Using physicians’ medical records would be a better vehicle but insurers say that isn’t economically feasible until they are all available electronically and employers can’t afford to wait as health care costs jump.

“The measures we have aren’t perfect but they are best that are available and they are very good,” said Dr. Jeffrey Robertson, chief medical officer at Regence Group, which includes Regence BlueShield. A spokeswoman said Regence was disappointed at the doctors’ suits, and added “this is not how you resolve problems.”

Ranking physicians is a good idea, said Stephanie Bertholf, director of benefits policy and strategy at Boeing Co., which spends $2 billion a year on health care.

Last year, when Regence set up a network of high-quality physicians for Boeing, some employees got letters saying their doctors didn’t meet quality standards and asking them to choose a new physician. Boeing received complaints from employees and doctors and the program was eventually dropped.

Boeing later introduced an Aetna plan that rates doctors without significant reaction, Bertholf said.

The key is to work with physicians so they understand the product and the rating system, said Dr. Charles M. Cutler, chief medical director-national accounts at Aetna.

Cutler said it isn’t easy to have conversations with doctors about why they need to be ranked. But he added that after the meetings, physicians understand companies’ desire to determine if they are getting a good value for their health care expenses.

Part of the problem is that there aren’t real incentives for doctors to practice cost-effective medicine, and they don’t necessarily know how much different items cost, Cutler said. For example, he said most don’t understand the major financial difference between operating in a hospital instead of a surgery center when appropriate.

Dr. Lewis Sandy, executive vice president of clinical strategies and policy at UnitedHealth, said he understands that patients are wary of getting quality scores from companies with a vested interest in the cost of the care. It’s better not to link performance to copayments, at least initially, he said.
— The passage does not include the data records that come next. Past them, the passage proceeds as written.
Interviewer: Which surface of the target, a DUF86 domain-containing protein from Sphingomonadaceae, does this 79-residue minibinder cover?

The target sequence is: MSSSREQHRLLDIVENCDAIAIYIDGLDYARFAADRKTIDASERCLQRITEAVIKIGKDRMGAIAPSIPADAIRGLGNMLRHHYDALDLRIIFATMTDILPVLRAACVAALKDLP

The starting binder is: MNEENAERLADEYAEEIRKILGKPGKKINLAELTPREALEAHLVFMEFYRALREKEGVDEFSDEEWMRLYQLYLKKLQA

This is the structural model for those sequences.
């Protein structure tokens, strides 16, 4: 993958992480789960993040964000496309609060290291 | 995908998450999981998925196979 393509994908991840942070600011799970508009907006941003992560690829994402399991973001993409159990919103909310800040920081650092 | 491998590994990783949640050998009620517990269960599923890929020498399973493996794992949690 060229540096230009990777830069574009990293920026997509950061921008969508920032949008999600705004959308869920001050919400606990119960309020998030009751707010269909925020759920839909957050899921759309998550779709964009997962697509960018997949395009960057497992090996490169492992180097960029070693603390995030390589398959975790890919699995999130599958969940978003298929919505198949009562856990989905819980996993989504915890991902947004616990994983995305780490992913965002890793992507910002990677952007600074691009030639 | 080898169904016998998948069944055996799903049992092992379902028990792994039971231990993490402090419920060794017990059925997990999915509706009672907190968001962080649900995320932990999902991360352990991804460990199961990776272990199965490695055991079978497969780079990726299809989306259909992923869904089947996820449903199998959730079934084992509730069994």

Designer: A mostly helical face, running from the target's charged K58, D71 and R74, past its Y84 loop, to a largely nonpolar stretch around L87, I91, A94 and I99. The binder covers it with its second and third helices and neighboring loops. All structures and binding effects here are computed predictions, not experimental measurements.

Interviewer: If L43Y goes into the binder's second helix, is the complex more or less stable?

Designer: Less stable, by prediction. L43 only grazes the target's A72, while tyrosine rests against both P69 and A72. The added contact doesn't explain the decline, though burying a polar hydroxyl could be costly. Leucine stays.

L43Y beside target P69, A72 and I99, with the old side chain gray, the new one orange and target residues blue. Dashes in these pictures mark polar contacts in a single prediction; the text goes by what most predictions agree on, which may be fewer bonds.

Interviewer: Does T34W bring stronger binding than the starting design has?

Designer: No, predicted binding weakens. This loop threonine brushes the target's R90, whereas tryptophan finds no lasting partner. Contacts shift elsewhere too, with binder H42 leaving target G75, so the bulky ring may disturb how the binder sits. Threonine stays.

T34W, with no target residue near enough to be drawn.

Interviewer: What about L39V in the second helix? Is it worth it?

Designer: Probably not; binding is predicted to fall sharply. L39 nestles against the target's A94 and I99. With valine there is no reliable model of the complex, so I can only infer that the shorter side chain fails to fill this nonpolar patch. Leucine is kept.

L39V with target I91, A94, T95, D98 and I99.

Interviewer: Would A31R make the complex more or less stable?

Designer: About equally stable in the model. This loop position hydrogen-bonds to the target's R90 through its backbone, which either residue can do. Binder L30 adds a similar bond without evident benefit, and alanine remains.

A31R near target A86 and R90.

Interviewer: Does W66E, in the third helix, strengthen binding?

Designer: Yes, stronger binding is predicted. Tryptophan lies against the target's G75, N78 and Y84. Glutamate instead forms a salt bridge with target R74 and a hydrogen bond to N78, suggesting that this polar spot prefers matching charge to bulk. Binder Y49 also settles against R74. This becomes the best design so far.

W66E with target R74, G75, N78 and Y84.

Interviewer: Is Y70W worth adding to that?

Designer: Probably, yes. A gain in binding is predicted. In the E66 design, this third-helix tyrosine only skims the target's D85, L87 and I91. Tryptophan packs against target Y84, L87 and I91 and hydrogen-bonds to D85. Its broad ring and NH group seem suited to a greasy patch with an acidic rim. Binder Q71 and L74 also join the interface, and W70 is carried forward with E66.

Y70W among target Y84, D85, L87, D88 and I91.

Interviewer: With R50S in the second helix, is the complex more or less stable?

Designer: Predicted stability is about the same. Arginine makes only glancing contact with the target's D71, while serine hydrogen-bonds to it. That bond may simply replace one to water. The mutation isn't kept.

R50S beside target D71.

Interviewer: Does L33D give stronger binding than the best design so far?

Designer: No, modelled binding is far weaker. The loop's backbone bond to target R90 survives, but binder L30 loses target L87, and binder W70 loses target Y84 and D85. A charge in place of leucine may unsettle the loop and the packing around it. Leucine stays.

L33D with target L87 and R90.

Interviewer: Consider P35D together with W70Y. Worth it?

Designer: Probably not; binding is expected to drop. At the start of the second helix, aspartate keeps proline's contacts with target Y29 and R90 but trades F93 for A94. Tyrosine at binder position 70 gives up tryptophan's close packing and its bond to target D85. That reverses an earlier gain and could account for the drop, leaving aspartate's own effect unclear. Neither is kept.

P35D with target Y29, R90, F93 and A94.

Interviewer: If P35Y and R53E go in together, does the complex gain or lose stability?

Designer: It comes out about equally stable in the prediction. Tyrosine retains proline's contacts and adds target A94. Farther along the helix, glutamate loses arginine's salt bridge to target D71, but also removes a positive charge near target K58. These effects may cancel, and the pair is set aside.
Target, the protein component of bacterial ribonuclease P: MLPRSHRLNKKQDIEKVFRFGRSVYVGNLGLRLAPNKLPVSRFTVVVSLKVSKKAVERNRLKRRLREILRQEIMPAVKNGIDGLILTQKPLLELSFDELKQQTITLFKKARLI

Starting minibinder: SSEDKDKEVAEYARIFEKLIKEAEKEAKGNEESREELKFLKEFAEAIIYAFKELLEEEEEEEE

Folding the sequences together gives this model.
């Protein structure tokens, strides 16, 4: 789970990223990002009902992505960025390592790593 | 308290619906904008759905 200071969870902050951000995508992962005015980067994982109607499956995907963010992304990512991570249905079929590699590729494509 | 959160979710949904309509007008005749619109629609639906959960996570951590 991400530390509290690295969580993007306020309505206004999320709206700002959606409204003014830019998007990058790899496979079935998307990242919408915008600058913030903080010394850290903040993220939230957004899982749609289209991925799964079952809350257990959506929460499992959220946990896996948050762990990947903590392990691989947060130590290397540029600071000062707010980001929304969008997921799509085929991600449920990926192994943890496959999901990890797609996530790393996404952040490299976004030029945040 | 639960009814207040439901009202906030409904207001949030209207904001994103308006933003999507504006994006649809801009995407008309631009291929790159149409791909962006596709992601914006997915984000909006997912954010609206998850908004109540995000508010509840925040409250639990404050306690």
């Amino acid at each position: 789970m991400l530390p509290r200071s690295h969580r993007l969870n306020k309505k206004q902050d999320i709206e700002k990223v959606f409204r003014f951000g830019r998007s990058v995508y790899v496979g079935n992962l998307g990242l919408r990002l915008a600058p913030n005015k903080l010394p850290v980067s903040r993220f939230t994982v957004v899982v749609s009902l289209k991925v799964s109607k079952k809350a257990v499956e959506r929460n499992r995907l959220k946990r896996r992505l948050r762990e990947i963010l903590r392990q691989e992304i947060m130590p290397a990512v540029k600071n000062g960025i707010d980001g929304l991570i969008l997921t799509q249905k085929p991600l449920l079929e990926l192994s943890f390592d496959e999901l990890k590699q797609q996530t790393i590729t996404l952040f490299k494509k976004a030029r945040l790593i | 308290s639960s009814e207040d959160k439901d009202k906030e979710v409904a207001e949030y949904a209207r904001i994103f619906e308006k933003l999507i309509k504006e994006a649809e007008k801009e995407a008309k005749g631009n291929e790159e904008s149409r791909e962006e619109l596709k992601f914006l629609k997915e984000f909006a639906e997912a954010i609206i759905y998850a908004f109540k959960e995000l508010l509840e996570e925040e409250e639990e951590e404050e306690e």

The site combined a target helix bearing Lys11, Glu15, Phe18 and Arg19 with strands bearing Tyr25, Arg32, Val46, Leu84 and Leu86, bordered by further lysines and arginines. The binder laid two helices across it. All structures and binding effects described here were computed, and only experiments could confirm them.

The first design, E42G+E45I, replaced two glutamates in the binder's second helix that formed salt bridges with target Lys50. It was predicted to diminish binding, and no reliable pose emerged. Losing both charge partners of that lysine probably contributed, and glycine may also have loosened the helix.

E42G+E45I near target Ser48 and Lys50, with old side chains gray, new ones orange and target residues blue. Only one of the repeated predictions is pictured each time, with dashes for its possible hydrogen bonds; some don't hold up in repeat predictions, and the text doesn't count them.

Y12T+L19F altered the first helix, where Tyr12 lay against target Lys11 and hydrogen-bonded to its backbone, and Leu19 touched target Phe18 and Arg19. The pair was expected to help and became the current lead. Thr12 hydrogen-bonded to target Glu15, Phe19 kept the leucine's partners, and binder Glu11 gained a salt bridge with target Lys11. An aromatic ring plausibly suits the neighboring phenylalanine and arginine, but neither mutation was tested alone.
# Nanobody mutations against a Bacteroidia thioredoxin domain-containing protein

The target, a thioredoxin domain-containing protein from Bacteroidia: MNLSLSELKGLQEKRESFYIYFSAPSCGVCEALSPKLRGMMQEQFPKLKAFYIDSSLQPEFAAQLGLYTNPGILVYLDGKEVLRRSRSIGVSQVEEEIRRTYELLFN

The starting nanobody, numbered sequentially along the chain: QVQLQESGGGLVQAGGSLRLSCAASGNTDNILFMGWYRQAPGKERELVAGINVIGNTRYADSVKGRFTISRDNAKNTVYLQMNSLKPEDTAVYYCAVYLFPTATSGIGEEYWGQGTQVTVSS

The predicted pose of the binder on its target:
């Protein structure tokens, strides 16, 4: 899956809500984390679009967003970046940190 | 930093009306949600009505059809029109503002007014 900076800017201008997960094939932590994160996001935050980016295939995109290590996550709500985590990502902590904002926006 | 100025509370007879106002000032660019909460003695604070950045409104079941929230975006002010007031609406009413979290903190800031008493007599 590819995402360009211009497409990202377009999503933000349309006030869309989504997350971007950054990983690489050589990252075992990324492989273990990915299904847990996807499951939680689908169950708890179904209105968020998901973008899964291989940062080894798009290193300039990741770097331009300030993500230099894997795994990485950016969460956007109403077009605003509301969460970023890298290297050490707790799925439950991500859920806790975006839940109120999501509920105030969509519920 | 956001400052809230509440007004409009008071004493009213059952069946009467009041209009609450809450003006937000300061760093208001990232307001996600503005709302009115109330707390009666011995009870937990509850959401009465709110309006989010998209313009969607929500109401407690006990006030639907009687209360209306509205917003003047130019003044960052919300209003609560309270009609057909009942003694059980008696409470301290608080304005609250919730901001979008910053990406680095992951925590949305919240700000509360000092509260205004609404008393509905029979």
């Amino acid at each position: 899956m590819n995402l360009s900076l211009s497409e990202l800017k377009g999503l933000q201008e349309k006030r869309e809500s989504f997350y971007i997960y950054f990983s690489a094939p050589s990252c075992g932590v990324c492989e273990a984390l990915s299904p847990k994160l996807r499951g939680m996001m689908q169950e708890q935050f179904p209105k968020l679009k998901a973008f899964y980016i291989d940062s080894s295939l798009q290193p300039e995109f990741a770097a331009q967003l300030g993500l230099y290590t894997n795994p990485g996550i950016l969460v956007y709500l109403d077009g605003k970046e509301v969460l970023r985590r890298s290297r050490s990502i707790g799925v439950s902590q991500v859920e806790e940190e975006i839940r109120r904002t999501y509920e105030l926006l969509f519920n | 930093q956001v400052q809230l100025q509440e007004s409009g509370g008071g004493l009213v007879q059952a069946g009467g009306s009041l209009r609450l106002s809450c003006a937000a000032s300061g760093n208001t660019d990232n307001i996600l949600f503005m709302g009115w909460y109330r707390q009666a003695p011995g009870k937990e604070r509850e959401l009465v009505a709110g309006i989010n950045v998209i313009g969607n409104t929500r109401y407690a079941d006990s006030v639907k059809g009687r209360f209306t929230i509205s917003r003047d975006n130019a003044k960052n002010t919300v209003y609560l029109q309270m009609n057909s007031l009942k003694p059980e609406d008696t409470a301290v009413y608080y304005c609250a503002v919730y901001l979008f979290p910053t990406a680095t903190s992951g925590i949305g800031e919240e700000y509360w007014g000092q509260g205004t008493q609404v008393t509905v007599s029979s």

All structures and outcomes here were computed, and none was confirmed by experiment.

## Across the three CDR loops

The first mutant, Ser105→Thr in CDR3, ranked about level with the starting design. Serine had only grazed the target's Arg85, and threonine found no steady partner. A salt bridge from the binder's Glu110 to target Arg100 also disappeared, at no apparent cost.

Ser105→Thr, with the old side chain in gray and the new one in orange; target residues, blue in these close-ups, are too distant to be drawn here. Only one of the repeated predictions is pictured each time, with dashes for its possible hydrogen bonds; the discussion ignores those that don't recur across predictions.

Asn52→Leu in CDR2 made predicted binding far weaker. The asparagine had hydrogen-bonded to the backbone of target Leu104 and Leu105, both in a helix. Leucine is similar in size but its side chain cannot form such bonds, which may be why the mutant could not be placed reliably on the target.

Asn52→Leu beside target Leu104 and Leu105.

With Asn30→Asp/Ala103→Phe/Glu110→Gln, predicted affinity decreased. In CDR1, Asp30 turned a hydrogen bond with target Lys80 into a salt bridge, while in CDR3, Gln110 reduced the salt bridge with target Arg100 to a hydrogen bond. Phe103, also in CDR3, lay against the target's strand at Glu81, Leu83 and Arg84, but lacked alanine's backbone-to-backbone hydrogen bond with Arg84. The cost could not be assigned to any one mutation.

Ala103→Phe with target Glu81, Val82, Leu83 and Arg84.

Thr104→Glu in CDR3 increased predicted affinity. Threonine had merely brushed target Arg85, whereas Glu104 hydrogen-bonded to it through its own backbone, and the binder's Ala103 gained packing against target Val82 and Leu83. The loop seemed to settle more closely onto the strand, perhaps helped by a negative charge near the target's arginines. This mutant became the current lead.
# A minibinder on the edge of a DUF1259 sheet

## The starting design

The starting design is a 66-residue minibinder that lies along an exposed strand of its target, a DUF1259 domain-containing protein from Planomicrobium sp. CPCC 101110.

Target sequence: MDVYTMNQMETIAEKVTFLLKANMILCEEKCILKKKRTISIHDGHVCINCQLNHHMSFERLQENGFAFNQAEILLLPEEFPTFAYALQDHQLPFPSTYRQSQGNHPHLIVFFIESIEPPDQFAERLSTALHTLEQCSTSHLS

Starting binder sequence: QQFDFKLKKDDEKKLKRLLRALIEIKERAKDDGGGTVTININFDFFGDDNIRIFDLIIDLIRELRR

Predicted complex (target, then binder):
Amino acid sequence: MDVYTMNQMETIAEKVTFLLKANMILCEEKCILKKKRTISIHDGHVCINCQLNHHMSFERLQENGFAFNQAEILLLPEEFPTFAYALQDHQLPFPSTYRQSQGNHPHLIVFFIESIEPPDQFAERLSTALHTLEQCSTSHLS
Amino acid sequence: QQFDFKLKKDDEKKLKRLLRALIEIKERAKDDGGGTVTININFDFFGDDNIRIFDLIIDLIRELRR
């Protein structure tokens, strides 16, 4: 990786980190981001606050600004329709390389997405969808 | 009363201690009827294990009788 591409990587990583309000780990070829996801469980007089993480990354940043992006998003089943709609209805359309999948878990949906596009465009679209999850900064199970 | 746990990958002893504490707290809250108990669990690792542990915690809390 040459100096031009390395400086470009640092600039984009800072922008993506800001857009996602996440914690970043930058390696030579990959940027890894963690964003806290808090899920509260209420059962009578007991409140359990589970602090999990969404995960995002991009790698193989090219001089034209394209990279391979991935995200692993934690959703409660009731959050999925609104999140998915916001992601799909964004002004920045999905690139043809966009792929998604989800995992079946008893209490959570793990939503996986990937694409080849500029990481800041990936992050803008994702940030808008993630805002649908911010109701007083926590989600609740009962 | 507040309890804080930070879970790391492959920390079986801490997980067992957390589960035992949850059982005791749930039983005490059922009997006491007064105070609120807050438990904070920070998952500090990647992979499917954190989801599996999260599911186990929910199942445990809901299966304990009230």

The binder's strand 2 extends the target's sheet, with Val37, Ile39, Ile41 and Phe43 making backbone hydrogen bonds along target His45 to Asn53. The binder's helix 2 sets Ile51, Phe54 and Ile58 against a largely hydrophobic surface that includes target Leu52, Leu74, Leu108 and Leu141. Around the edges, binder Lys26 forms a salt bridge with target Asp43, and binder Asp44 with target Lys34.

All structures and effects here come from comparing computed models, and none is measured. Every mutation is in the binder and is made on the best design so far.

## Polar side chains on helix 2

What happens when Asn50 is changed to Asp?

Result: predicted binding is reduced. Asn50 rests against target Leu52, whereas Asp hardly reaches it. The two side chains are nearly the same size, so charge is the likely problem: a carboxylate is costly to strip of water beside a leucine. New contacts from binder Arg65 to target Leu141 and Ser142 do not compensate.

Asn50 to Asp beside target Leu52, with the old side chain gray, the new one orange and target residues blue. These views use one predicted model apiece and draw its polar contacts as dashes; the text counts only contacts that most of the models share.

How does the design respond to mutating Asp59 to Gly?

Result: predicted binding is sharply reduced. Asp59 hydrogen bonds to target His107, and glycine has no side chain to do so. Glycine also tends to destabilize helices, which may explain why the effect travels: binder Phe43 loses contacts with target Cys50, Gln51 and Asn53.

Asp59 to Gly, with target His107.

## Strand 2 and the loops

UnitedHealth was widely criticized for a pilot program two years ago which tied copayments to cost and quality.

“We’re saying let’s put it out there and let patients make their own decisions,” said Sandy.

Patients need information on physicians’ quality to make better decisions, said Steven Findlay, a health care analyst at Consumers Union.

There is a concern that doctors who treat very sick patients might be somehow penalized for spending more on care, he said. But Findlay also noted that insurers’ stance that there is a significant amount of excessive and inappropriate care is correct.

“In the next 10 to 15 years we’ll figure out a happy medium on ranking,” said Findlay. “The data (now) has to be taken with a grain of salt. But we’d still rather have the data.”